In a fashion climate ruled by luxury-goods conglomerates and an excess of merchandise that is both overwhelming and, increasingly, banal, Owens' less-than-conventional career trajectory – his business turned over more than $50m last year – is an inspiration. He doesn't advertise and his twice-yearly men's and women's collections, both shown in the French capital, are more of a development of his chosen aesthetic than a radical about-turn. While his price-tags rival that of any other designer name, Owens is less than reverent in his treatment of haute materials, actively encouraging the finest cashmere to ladder or silk chiffon to fray. His colour palette is monochrome and all the shades of "shadow" and "dust" in between.
"I try to make clothes the way Lou Reed does music, with minimal chord changes," he has said. "It's about giving everything I make a worn, softened feel. It's about an elegance being tinged with the barbaric, the luxury of not caring."

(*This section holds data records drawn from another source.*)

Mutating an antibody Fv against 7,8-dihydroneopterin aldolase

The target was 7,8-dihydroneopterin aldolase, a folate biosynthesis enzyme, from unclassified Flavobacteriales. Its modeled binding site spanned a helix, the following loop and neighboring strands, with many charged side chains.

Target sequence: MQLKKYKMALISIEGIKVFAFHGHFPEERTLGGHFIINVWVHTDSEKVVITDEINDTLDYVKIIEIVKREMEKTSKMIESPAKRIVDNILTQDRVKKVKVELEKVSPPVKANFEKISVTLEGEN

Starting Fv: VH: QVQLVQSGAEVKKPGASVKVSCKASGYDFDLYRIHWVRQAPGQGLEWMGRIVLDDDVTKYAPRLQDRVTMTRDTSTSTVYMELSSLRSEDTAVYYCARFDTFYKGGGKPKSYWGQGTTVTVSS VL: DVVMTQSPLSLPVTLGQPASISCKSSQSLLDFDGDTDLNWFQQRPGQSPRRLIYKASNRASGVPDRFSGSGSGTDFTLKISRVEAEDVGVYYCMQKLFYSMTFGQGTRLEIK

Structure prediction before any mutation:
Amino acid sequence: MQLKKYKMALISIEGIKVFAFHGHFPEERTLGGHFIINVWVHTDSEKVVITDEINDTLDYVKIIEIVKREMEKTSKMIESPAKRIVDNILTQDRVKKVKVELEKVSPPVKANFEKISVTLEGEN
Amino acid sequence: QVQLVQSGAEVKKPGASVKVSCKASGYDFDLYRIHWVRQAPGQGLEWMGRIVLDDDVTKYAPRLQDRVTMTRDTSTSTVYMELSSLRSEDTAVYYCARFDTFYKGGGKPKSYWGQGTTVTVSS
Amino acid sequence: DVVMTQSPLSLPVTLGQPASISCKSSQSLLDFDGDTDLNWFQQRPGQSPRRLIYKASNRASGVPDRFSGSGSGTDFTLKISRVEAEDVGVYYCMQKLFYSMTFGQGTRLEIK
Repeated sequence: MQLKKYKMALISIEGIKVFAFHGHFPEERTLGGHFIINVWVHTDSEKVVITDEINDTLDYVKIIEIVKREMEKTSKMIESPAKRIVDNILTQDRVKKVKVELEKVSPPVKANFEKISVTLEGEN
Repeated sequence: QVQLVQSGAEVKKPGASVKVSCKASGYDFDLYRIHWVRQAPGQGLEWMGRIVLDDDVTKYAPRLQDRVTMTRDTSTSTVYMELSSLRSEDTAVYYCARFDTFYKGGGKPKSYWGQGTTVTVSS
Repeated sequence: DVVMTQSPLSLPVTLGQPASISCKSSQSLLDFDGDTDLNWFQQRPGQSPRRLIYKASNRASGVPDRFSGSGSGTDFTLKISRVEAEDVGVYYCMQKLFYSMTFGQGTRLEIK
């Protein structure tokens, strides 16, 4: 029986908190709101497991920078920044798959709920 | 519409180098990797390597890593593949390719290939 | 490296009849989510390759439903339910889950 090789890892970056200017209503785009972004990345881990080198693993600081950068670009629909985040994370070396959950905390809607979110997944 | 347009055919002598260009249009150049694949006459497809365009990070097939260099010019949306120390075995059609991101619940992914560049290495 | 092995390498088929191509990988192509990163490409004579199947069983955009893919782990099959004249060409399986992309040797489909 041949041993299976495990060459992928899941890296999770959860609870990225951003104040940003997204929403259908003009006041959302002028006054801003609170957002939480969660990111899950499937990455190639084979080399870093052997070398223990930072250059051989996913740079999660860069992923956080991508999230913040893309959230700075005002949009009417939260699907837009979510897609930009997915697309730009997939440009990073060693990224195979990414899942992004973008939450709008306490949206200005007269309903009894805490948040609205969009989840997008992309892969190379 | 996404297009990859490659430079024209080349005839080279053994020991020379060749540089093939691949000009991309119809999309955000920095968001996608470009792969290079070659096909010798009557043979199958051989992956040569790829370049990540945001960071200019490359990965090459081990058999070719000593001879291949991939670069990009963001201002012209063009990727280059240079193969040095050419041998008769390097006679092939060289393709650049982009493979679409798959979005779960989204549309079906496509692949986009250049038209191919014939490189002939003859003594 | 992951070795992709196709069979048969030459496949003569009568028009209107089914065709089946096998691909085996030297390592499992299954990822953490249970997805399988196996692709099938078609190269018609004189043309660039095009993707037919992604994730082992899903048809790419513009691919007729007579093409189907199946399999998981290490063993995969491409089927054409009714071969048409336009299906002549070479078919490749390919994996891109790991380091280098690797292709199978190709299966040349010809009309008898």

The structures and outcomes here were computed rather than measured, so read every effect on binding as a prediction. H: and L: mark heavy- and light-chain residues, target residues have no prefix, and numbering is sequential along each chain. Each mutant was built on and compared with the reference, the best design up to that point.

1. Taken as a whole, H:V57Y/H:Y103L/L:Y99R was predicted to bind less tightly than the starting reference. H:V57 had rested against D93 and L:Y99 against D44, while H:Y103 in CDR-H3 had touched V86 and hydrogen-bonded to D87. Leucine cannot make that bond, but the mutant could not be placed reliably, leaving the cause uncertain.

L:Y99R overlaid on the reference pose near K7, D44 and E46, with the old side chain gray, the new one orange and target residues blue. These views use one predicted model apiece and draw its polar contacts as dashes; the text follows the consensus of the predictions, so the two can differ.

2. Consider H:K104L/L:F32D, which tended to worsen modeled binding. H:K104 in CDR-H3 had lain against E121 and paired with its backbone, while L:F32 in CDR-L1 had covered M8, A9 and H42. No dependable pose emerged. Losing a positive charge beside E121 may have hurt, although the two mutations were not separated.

"I like classicism," he continues today. "I like historic reference. I like something new with something almost ancient. I like [legendary costume designer] Adrian; Hollywood in the Twenties and Thirties. I like discipline and the idea of restraint. I was always anti the whole moving-and-manipulating-the-body-around. It's like telling someone that their body isn't right and needs to be redone. When I make clothes it's about using bias cut, jersey and drape around the body. It has always been important to me that the clothes are somehow affectionate."